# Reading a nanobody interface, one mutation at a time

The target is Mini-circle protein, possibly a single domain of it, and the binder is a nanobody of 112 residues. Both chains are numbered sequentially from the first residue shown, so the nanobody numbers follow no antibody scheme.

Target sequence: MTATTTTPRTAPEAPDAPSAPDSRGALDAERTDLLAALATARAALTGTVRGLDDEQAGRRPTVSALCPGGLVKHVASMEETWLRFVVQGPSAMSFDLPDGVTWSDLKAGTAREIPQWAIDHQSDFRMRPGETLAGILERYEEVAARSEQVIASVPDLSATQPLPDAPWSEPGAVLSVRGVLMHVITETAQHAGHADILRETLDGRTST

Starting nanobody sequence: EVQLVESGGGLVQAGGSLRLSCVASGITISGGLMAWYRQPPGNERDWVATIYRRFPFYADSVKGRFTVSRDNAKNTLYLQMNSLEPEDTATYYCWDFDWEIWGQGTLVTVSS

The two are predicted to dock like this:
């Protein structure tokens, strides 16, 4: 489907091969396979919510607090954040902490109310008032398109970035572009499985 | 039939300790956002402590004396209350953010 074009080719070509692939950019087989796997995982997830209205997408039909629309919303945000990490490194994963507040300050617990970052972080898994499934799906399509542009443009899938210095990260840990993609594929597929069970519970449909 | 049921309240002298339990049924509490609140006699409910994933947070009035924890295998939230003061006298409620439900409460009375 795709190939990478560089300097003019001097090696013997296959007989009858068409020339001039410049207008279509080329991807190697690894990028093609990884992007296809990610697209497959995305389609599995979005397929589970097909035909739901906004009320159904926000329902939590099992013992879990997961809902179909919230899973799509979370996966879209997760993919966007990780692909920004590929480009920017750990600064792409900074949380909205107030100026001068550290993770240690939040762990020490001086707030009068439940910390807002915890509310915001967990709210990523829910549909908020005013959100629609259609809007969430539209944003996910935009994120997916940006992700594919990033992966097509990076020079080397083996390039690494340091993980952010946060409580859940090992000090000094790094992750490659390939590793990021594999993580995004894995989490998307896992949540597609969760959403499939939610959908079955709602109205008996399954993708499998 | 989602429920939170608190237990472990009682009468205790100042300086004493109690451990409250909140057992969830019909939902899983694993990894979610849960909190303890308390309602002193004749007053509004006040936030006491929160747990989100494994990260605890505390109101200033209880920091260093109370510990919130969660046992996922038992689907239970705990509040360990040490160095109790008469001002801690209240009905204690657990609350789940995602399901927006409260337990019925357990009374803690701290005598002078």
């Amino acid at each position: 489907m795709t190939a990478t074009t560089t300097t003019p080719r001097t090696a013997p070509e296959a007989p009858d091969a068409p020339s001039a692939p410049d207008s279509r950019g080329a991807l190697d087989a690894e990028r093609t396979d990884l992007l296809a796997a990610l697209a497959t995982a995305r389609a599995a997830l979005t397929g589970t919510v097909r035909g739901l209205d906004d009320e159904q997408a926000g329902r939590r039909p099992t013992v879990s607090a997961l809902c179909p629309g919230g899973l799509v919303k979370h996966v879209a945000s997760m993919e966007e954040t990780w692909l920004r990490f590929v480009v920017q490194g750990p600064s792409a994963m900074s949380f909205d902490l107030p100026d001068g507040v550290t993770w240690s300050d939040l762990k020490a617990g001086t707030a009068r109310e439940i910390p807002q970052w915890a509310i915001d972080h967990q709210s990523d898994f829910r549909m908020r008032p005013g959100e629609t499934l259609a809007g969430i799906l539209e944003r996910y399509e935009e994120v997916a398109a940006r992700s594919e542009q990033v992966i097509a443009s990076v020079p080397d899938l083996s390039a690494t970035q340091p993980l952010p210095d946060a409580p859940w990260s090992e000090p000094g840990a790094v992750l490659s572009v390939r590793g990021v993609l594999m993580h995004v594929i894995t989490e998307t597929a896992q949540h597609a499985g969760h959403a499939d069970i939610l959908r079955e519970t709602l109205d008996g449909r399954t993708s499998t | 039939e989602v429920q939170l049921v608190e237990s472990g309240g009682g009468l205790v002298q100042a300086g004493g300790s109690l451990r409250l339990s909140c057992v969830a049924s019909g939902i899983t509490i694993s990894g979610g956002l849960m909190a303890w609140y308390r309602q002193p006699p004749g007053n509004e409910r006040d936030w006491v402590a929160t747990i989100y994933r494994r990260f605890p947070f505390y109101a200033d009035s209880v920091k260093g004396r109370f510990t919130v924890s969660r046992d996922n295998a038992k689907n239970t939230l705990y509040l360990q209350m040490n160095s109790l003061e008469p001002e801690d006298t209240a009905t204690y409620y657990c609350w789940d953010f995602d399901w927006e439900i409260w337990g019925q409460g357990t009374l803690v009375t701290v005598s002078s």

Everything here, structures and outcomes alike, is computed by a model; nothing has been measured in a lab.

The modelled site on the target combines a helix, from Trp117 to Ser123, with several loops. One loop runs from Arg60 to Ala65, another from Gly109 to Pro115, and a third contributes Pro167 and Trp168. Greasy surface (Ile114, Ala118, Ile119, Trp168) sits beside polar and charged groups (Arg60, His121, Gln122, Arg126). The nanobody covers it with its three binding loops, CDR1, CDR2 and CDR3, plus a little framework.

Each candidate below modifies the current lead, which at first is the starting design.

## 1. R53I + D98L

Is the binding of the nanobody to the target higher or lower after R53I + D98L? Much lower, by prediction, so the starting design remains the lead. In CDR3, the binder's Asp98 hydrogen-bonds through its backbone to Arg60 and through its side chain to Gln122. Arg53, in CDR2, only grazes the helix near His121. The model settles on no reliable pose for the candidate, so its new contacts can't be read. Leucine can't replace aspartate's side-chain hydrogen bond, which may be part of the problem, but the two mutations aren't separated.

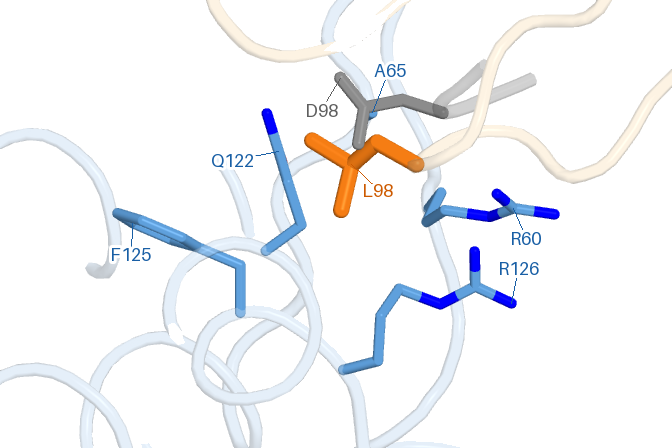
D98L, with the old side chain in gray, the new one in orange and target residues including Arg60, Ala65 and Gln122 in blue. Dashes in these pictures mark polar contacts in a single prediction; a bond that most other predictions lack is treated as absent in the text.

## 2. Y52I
——————
*ABOUT THIS TASK:*
Each line holding "residues" in the records should be copied out.

*ANSWER SECTION:*
The target is Mini-circle protein, possibly a single domain of it, and the binder is a nanobody of 112 residues. Both chains are numbered sequentially from the first residue shown, so the nanobody numbers follow no antibody scheme.
D98L, with the old side chain in gray, the new one in orange and target residues including Arg60, Ala65 and Gln122 in blue. Dashes in these pictures mark polar contacts in a single prediction; a bond that most other predictions lack is treated as absent in the text.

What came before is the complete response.